When I came back, she was still doing that. I had the feeling again like I’d come up on a wild animal. Only instead of a fawn, she was like a fox kit I saw once, hit by the side of the road. On its feet, but dying.
The key in my palm was hot off the grinder, smelled like graphite.
“This is for you. So you can go to my place any time you want, whether I’m there or not. Only other person got a key to my house is Old Man Cutcheon, but that’s so, you know, if something ever happened to me. “
I held the key out to Wavy, but she just looked at it. If she wouldn’t take it, I figured that would mean she was done with me. I wasn’t ready to reach that point, so I kept talking.
“I bought that house three years ago. Mr. Cutcheon co-signed for me on the loan. If I can do a few more deals like with the Barracuda, and with the extra money coming from Liam, I figure it’ll be paid off in two years. It’s nothing fancy, but it’s my house. Where I don’t gotta put up with nobody’s bullshit. That’s why I’m giving you this. So it can be your house, too. So you can have a place to go. Even if you can’t live with me, that other bedroom’s for you. I’m gonna clean it out, so it’ll be your place.”
Finally she reached for the key, squeezed it tight in her fist, and then dropped it down in her boot.
Leaving the hardware store, I asked her where she wanted to go.
“Home,” she said. I wished that wasn’t the farmhouse, but it was.
When we got there, a strange car was parked in the drive. A ’72 Buick wagon. The nurse. I turned off the engine, but before I could open my door, Wavy pulled the keys out of my hand and stuck them back in the ignition.
“You don’t want me to come in?” I said.
She shook her head.
“I know you’re mad, but will you at least give me a kiss?” I said.

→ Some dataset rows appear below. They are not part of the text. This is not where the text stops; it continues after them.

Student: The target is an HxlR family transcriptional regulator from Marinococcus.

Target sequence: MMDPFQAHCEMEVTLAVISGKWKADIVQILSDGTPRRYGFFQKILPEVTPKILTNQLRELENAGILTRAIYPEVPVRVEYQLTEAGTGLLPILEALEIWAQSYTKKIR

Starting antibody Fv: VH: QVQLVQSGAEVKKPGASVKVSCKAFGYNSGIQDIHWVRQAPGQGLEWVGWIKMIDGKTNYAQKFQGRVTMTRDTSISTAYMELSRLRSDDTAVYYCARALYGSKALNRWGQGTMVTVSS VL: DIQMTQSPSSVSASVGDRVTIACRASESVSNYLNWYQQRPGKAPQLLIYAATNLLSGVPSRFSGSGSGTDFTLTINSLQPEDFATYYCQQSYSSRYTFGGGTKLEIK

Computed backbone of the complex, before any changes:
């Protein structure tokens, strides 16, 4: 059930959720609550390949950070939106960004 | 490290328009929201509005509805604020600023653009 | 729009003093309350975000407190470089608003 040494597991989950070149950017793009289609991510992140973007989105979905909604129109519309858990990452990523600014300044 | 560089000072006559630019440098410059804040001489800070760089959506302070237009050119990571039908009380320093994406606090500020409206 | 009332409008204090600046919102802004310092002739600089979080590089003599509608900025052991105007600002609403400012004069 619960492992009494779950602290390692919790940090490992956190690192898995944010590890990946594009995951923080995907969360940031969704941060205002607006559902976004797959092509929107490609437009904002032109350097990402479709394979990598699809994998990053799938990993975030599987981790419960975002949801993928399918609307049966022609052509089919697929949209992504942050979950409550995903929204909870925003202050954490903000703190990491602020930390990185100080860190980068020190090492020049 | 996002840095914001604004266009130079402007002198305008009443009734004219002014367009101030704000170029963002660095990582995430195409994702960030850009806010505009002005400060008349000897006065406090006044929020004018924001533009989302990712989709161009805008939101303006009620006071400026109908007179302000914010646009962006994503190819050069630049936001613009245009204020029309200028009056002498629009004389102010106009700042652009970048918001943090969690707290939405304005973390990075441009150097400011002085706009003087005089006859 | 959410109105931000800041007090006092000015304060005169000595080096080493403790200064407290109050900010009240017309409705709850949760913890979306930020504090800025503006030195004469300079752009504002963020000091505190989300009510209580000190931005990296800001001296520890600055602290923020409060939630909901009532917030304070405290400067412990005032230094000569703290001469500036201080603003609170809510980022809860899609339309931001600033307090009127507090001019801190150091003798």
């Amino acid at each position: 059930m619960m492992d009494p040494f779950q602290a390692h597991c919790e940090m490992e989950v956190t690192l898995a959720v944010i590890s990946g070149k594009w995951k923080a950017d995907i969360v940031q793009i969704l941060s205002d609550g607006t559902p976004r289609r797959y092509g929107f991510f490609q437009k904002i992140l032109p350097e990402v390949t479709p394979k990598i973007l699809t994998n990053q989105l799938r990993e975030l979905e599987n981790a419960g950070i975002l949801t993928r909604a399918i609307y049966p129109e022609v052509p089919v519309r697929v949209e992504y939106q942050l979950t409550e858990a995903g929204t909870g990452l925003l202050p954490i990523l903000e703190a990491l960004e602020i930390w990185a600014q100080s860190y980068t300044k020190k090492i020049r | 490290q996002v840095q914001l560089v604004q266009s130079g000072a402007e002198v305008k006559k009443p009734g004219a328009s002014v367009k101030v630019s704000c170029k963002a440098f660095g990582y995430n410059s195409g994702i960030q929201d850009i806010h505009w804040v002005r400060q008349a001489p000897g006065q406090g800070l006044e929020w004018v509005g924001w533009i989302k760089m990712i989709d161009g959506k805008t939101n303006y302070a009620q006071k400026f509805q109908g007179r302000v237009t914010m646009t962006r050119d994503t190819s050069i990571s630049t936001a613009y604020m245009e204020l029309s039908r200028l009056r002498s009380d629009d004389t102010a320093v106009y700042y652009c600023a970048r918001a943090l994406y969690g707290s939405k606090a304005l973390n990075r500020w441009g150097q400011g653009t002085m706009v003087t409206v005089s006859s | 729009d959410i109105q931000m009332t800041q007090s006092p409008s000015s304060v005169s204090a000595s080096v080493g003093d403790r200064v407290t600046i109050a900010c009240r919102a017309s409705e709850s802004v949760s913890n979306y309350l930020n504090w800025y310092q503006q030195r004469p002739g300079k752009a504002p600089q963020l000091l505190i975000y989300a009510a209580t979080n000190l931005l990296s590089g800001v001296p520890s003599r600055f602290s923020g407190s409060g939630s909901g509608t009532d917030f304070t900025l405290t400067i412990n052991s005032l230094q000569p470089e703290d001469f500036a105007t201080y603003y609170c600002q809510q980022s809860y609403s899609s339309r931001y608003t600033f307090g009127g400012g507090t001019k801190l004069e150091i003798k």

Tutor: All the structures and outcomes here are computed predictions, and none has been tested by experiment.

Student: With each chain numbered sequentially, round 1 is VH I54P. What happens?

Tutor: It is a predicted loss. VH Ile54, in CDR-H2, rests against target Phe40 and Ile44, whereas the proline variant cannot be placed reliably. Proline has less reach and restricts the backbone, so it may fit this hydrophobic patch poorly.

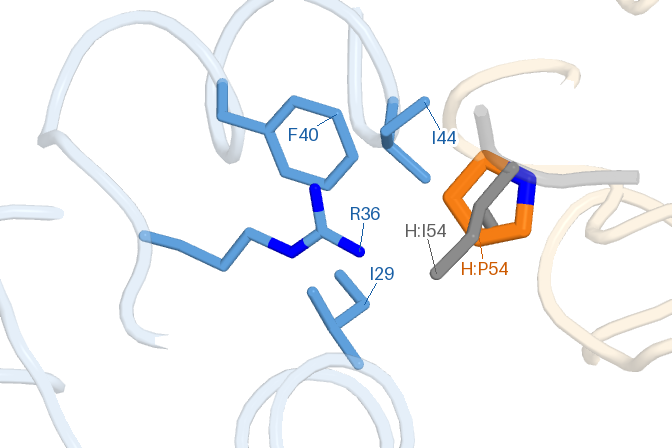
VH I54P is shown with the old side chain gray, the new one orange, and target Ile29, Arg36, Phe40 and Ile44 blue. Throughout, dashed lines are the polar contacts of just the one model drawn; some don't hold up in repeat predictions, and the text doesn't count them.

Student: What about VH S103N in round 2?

She opened the door, got out, and walked up the porch steps without looking back. Sitting there, trying to decide what to do, I saw her answer. She’d written LIAR in the dust on the Willys dashboard.
I felt like I’d been kicked in the stomach. Not like she’d kicked me, but like life had. Kicked her, too, while it was at it.
PART THREE
1
PATTY
September 1982
There had been several home nursing assignments where Patty felt she was a member of the family, but the Quinns was the first assignment that made her feel like a patient in the asylum. When she got to the house, the only person there besides the patient was Casey, the day nurse.

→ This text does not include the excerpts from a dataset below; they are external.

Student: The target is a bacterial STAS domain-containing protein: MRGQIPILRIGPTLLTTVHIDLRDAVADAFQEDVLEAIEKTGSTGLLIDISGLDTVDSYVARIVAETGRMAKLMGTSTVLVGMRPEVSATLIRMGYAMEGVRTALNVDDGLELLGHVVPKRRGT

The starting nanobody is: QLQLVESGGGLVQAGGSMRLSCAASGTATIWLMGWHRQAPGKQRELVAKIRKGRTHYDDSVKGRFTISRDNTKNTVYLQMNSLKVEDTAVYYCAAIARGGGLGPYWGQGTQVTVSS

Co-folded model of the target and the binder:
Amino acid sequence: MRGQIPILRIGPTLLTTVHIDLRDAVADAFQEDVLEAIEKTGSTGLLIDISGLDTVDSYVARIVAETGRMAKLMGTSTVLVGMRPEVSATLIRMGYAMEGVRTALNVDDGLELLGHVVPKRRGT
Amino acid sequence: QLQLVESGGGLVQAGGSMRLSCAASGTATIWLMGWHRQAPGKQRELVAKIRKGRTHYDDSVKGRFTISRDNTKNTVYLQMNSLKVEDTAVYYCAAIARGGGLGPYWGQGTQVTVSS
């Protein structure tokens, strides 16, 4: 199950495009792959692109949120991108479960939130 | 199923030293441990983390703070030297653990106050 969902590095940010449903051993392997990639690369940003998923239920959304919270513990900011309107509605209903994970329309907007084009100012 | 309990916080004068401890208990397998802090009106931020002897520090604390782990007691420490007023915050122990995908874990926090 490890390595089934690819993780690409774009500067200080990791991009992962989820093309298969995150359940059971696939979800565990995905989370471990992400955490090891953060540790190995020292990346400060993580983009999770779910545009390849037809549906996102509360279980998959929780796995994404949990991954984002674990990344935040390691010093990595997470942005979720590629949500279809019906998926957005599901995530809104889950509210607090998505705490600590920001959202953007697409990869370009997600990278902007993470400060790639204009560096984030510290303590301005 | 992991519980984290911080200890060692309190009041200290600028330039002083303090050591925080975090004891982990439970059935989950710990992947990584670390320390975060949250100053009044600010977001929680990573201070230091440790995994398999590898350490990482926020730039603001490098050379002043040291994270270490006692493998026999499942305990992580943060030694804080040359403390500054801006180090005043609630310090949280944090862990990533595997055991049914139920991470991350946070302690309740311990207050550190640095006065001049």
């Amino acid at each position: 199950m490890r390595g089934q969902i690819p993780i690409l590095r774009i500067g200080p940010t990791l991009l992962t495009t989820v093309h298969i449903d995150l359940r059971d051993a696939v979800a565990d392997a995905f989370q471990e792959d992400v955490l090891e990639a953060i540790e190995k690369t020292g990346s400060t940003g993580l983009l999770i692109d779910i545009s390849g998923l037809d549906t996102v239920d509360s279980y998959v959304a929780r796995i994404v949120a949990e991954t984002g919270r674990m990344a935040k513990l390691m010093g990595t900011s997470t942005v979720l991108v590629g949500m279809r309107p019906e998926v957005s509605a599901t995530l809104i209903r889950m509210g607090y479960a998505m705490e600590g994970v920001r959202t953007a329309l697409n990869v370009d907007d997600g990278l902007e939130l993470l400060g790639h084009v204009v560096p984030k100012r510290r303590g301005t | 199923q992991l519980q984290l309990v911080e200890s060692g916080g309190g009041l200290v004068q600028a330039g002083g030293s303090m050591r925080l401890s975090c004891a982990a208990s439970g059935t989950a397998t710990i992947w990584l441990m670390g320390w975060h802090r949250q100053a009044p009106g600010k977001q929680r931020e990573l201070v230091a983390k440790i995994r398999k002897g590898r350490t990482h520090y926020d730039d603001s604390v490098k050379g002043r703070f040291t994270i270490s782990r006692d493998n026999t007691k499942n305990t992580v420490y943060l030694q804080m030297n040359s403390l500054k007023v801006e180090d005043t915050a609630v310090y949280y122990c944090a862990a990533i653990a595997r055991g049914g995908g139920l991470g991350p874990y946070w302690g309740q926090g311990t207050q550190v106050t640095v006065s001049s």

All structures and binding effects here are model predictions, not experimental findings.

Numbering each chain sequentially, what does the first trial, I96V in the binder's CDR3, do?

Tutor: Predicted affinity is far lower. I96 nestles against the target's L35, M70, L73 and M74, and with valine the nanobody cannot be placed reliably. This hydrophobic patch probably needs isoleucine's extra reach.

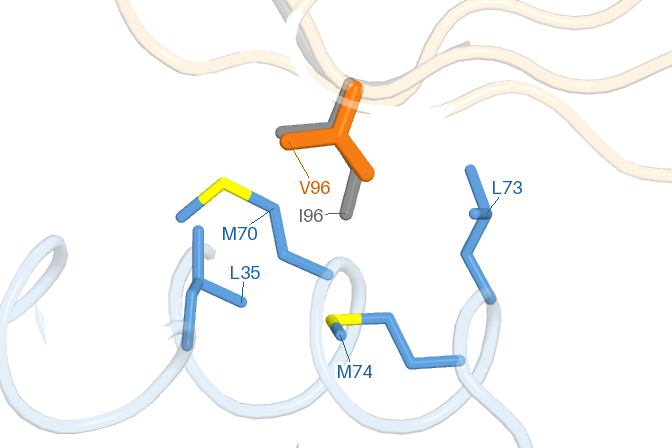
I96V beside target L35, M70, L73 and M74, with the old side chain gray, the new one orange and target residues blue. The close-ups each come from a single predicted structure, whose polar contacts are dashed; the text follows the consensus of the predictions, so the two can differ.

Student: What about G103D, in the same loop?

“Nobody’s been here. When the ambulance and I got here with Mrs. Quinn, the back door was unlocked,” Casey said. She was one of those perky, up-and-at-’em people who harangued injured patients out of bed and into their physical therapy.

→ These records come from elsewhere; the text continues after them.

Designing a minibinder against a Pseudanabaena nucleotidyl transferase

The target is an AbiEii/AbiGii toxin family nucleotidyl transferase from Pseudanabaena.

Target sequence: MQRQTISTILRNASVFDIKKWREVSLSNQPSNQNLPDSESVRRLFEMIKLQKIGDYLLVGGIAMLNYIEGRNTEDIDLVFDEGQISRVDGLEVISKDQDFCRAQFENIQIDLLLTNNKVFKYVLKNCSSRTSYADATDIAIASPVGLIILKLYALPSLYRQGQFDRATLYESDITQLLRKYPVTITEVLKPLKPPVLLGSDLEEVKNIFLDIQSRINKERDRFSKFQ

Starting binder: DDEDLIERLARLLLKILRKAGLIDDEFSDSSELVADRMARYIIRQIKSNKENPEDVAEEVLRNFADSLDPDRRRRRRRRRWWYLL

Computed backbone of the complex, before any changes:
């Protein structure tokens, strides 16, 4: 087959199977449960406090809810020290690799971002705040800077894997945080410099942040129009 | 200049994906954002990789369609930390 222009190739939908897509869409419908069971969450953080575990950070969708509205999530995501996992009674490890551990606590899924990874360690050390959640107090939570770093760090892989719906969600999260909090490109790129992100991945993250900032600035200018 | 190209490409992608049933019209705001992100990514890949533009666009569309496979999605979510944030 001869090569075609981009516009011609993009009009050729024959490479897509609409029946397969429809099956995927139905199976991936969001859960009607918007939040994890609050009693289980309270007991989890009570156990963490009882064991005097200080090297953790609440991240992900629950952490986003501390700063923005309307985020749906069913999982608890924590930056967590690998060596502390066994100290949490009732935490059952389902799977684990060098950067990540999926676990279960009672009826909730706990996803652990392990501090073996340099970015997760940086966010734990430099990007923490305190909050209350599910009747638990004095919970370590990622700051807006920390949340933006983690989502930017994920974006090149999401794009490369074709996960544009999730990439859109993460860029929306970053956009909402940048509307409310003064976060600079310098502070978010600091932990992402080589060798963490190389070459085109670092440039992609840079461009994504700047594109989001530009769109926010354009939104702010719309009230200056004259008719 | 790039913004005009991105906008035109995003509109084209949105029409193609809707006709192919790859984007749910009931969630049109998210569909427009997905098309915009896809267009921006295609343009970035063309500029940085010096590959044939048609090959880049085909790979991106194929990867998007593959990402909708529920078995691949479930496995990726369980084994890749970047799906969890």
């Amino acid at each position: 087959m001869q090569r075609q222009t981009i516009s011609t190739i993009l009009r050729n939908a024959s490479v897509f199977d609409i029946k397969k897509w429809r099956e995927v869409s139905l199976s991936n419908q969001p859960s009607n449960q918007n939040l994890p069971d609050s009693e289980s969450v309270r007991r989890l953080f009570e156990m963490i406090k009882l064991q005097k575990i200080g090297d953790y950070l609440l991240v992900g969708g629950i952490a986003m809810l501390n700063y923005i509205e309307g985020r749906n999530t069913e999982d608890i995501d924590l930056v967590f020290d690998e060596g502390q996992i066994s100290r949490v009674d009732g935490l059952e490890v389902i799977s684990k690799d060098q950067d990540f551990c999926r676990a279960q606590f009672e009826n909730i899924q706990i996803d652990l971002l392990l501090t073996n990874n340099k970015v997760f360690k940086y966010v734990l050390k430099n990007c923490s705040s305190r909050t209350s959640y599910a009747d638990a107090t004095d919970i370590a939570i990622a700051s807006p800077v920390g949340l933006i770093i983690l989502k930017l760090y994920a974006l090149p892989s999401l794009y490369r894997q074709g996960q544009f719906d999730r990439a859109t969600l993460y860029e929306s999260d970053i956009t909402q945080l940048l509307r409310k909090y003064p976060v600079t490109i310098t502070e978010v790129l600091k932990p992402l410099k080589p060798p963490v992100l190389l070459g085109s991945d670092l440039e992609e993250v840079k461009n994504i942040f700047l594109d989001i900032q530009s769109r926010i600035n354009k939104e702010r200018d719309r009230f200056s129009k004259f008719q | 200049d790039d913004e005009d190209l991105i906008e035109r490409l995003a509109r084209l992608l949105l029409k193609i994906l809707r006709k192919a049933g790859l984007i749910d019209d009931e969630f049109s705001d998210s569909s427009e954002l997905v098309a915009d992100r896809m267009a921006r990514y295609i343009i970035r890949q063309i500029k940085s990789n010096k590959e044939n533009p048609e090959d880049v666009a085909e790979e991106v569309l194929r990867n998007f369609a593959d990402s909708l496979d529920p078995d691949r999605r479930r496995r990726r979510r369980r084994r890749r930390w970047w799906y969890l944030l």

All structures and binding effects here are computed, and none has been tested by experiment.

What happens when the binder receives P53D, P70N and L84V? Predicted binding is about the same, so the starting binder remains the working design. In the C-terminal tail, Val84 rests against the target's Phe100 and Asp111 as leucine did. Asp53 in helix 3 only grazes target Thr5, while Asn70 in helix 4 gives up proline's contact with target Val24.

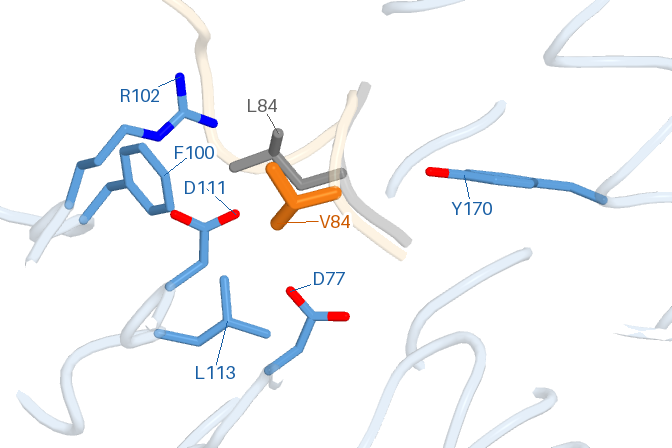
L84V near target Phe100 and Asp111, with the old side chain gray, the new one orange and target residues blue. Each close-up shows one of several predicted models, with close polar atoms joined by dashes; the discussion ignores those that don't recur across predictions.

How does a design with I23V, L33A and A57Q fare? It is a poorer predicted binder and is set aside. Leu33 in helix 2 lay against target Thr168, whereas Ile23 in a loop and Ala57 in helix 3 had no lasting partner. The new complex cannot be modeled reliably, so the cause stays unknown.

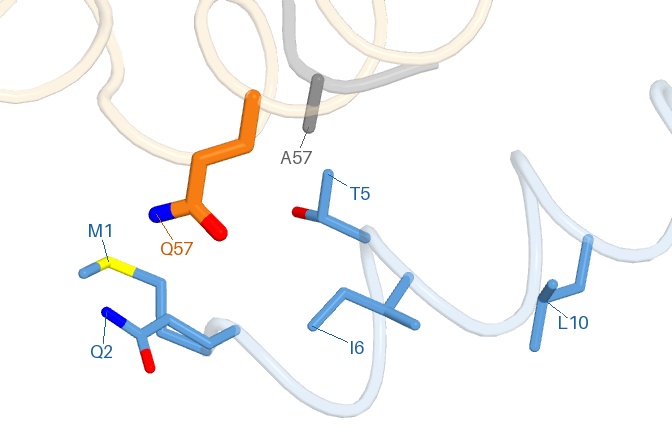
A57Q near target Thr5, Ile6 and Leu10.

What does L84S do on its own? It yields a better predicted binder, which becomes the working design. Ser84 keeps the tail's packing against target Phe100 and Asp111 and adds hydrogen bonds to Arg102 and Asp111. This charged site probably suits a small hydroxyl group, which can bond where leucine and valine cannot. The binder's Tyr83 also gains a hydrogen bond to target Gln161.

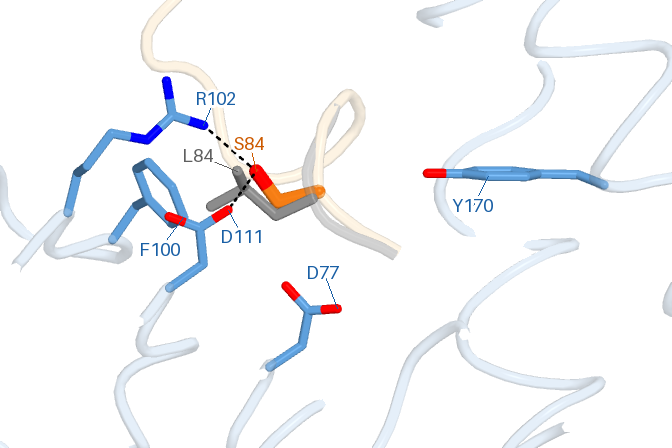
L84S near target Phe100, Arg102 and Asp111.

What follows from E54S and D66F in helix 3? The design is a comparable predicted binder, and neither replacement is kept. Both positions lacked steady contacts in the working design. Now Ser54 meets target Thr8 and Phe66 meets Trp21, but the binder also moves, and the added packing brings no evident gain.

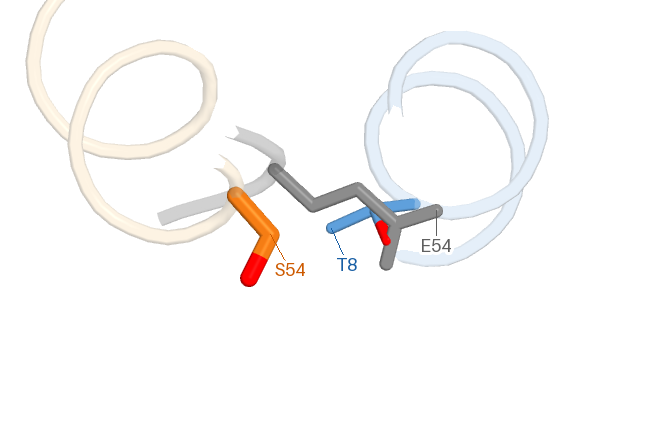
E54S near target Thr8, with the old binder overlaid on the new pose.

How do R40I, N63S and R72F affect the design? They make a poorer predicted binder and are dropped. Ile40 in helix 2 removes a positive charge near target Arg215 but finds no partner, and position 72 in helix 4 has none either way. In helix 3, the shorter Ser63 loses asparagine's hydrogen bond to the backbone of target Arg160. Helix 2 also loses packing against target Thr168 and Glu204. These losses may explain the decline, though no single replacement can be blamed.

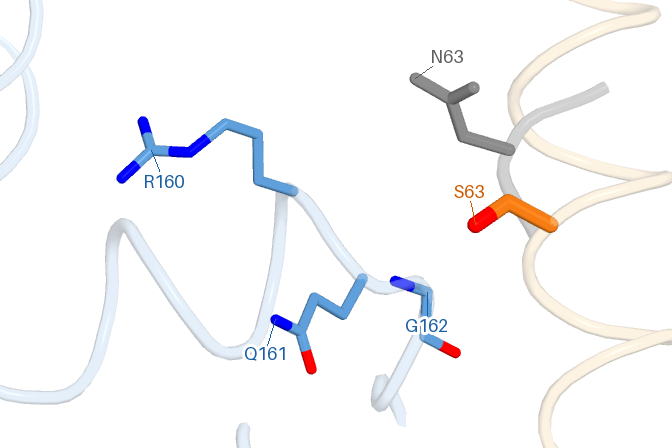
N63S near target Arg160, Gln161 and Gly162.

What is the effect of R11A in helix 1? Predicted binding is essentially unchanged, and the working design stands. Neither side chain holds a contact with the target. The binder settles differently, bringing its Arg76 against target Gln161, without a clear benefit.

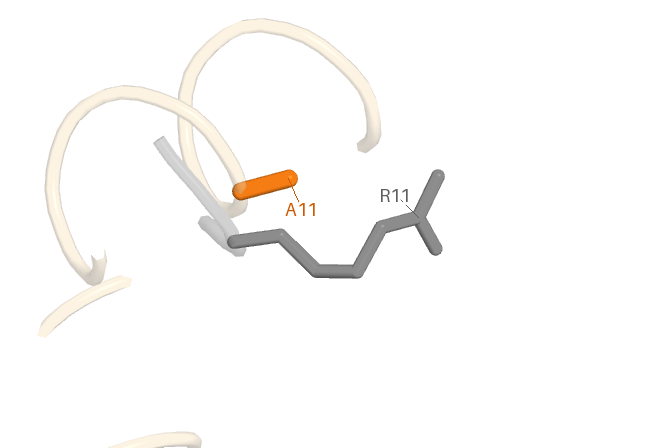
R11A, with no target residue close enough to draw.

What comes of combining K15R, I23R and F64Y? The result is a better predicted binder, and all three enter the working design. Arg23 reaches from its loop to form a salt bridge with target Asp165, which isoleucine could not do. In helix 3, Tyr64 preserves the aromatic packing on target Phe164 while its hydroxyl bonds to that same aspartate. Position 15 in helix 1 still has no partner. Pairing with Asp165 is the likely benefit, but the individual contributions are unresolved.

The house was cleaner than Patty had expected. The outside hadn’t been painted in years, but the floors had been mopped and the bathroom smelled of bleach. There were fresh sheets on the bed and clean dishes in the cupboard.
She knew there were children—a little boy who had been injured in the wreck and an older girl—but there was no sign of them. Mrs. Quinn’s bedroom was in the front, off the parlor. The other bedroom was off the dining room. There was a full-sized bed in there. No toys or children’s clothes, just some crayon marks on the wall behind the bed.
After she gave Mrs. Quinn her next dose of pain medication, Patty ventured up the narrow attic stairs. There, she found a bed with a handmade quilt on it. Only the glow-in-the-dark stars on the ceiling suggested it was a child’s room.